- Train Languages: Mandarin(zh) English(en) Indonesian(id) Tagalog(tl) Out-of-languages[Lao(lo), Burmese(my)]
- Test Languages: Mandarin(zh) English(en) Indonesian(id) Tagalog(tl) Out-of-languages[Thai(th), Vietnamese(vi)]
- Install Kaldi
git clone -b 5.4 https://github.com/kaldi-asr/kaldi.git kaldi
cd kaldi/tools/;
# Run this next line to check for dependencies, and then install them
extras/check_dependencies.sh
make; cd ../src; ./configure; make depend; make
- sph2pipe
cd sph2pipe_v2.5
gcc -o sph2pipe *.c -lm
# Add the sph2pipe to the user environment variables
vim ~/.bashrc
export PATH=/home3/lirui/sph2pipe_v2.5:$PATH
source ~/.bashrc
- Clone the project from GitHub into your workspace
git clone https://github.com/lirui-cyber/ISSAC_Lid_Asian.git
- Point to your kaldi
OpenISSAC_Lid_Asian/path.sh
file, change KALDI_ROOT to your kaldi directory,e.g.

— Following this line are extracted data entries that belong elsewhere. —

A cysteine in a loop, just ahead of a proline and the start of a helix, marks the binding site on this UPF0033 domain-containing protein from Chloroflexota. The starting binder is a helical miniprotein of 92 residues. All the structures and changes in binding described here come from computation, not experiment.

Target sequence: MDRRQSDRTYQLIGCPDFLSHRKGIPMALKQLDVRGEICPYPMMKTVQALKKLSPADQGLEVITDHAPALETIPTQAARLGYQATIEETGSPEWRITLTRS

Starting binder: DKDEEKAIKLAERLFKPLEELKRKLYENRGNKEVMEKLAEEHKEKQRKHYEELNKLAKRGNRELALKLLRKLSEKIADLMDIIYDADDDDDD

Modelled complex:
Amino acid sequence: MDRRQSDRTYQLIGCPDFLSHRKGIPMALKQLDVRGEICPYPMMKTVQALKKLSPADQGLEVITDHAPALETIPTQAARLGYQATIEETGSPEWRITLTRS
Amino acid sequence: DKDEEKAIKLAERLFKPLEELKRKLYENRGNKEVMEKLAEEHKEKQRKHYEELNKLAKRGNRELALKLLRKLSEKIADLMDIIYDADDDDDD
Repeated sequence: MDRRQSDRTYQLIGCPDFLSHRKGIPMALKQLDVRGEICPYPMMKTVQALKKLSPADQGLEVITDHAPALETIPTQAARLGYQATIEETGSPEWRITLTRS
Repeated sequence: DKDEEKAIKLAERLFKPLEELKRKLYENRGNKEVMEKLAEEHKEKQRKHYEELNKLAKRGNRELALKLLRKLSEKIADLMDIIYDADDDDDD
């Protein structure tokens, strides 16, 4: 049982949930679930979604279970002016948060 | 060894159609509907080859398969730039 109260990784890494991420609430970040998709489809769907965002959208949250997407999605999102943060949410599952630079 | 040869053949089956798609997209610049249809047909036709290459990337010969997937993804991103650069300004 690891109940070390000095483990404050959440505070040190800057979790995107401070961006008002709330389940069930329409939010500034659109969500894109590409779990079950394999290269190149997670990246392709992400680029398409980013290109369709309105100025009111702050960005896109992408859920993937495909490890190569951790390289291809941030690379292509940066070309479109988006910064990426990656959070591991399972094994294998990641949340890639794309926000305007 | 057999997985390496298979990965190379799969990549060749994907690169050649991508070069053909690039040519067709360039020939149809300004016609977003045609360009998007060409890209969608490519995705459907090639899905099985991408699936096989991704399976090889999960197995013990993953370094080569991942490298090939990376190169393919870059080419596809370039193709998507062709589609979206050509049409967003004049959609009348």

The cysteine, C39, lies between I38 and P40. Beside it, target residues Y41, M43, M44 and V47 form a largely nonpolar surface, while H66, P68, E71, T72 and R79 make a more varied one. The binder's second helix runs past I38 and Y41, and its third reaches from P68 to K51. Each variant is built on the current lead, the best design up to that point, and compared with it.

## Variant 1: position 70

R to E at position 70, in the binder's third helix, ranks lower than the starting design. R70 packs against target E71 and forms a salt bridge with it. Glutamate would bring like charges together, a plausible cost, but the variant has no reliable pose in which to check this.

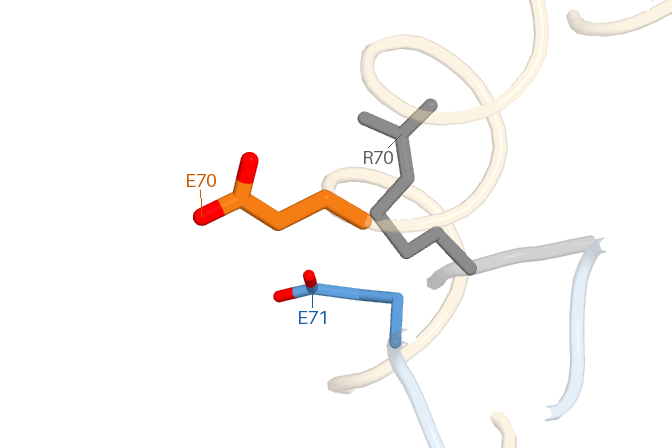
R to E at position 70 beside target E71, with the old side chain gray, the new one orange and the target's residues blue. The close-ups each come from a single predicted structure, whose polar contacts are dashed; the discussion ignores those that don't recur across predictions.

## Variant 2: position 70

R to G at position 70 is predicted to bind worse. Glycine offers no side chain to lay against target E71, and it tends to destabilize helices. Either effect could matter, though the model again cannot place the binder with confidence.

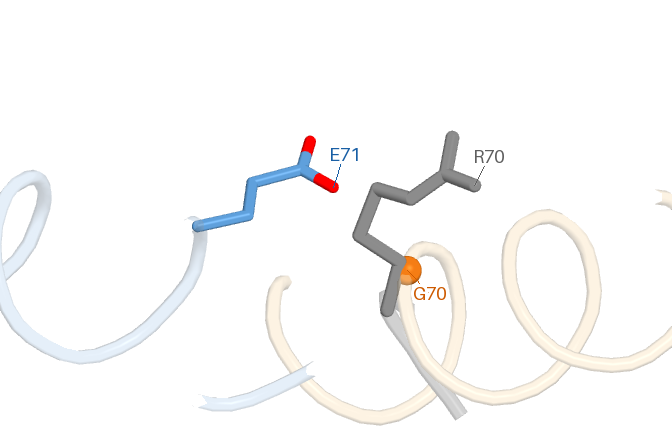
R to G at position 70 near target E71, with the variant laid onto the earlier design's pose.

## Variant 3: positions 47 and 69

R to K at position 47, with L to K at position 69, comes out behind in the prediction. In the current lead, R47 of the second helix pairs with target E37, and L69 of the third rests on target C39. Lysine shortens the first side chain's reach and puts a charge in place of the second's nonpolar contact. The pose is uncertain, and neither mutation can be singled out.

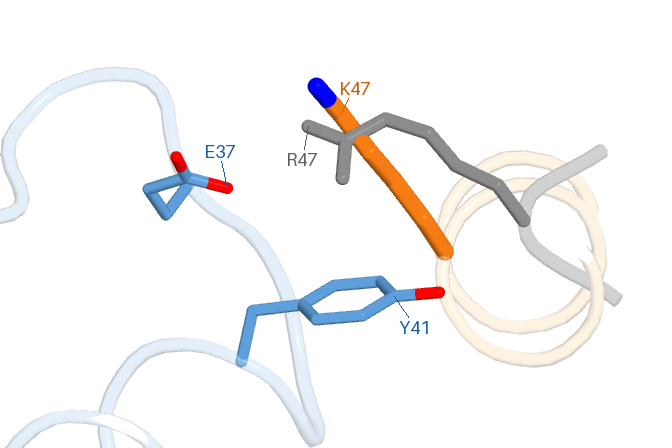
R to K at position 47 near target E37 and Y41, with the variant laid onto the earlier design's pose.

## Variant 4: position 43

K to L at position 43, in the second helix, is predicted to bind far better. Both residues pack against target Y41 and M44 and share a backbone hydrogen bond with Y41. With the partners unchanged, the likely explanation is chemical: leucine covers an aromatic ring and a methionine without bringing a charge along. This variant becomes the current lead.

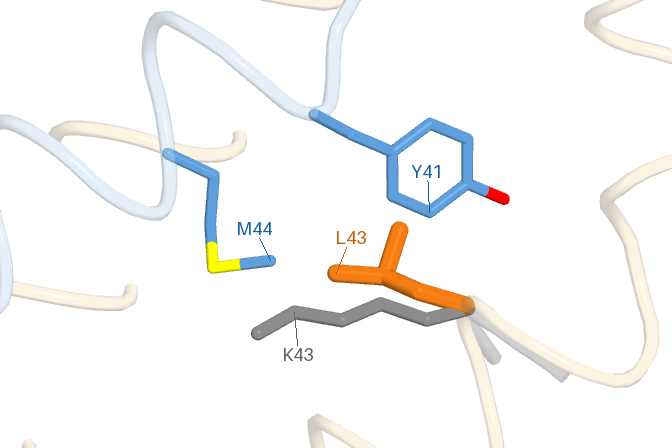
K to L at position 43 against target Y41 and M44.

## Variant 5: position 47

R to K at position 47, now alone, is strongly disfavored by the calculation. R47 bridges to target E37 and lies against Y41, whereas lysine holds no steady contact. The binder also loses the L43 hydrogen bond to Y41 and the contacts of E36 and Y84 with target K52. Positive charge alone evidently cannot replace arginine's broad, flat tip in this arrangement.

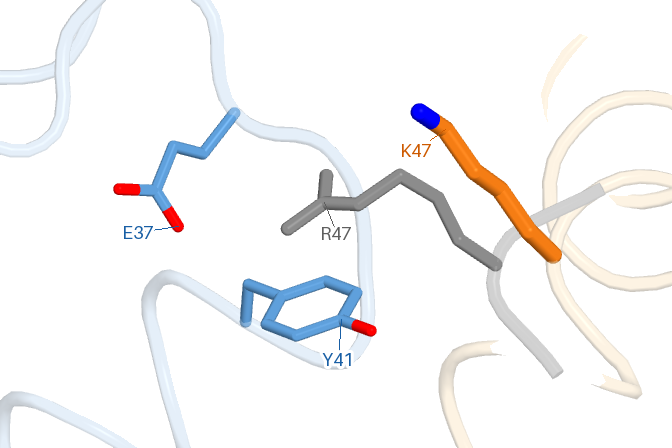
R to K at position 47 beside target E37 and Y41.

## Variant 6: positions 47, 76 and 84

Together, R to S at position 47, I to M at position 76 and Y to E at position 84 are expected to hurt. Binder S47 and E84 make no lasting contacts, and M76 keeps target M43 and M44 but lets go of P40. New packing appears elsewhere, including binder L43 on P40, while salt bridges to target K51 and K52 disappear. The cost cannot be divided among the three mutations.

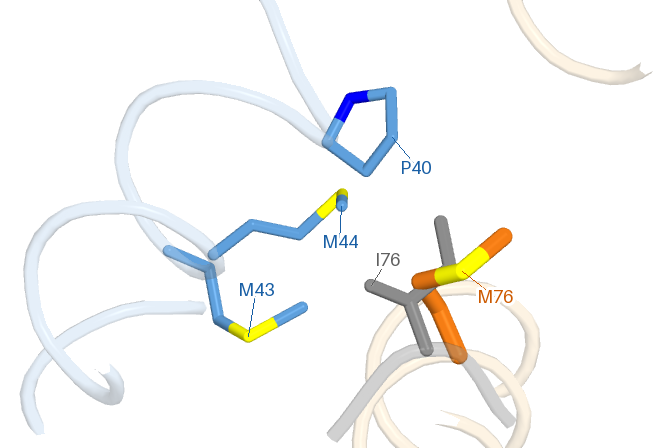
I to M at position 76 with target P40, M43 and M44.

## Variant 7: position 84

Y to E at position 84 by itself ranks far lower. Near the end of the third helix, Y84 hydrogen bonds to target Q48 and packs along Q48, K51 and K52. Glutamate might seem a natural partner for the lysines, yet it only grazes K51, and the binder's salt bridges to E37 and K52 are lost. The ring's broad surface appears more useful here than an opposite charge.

KALDI_ROOT=/home/asrxiv/w2021/kaldi-cuda11
The data folder contains:
- Train sets: train_zh_en_id_tl_lo_my {zh_train, en_train, id_train, tl_train, lo_train, my_train}
- Test sets: zh_test, en_test, id_test, tl_test, th_test, vi_test
- Noise Rats data: rats_noise_channel_AEH, rats_noise_channel_BCDFG
You can use the sed
command to replace the path in the wav.scp file with your path
egs:
Original train data path: /home3/theanhtran/corpus/2022_Asia_ISSAC/VoxLingua107/en/-F5o0jnJgo0__U__S0---0015.950-0025.980.wav
Your path: /data/VoxLingua107/en/-F5o0jnJgo0__U__S0---0015.950-0025.980.wav
sed -i "s#/home3/theanhtran/corpus/2022_Asia_ISSAC/#/data/#g" data/train_zh_en_id_tl_lo_my/wav.scp
Original Rats data path:/home3/andrew219/python_scripts/extract_rats_noise/rats_channels/channel_A/10002_20705_alv_A.wav
Your path: /data/rats_channels/channel_A/10002_20705_alv_A.wav
sed -i "s#/home3/andrew219/python_scripts/extract_rats_noise/#/data/#g" data/rats_noise_channel_AEH/wav.scp
- Clean training set: train_zh_en_id_tl_lo_my
- Noise training set: train_zh_en_id_tl_lo_my_5th [clean,20,15,10,5snrs]
bash add_noise.sh
Before execution, please check the parameters in xsa_config
You need to change two parameters:
- userroot: Project root
- model_path: The path of pretrained-model xlsr_53_56k.pt.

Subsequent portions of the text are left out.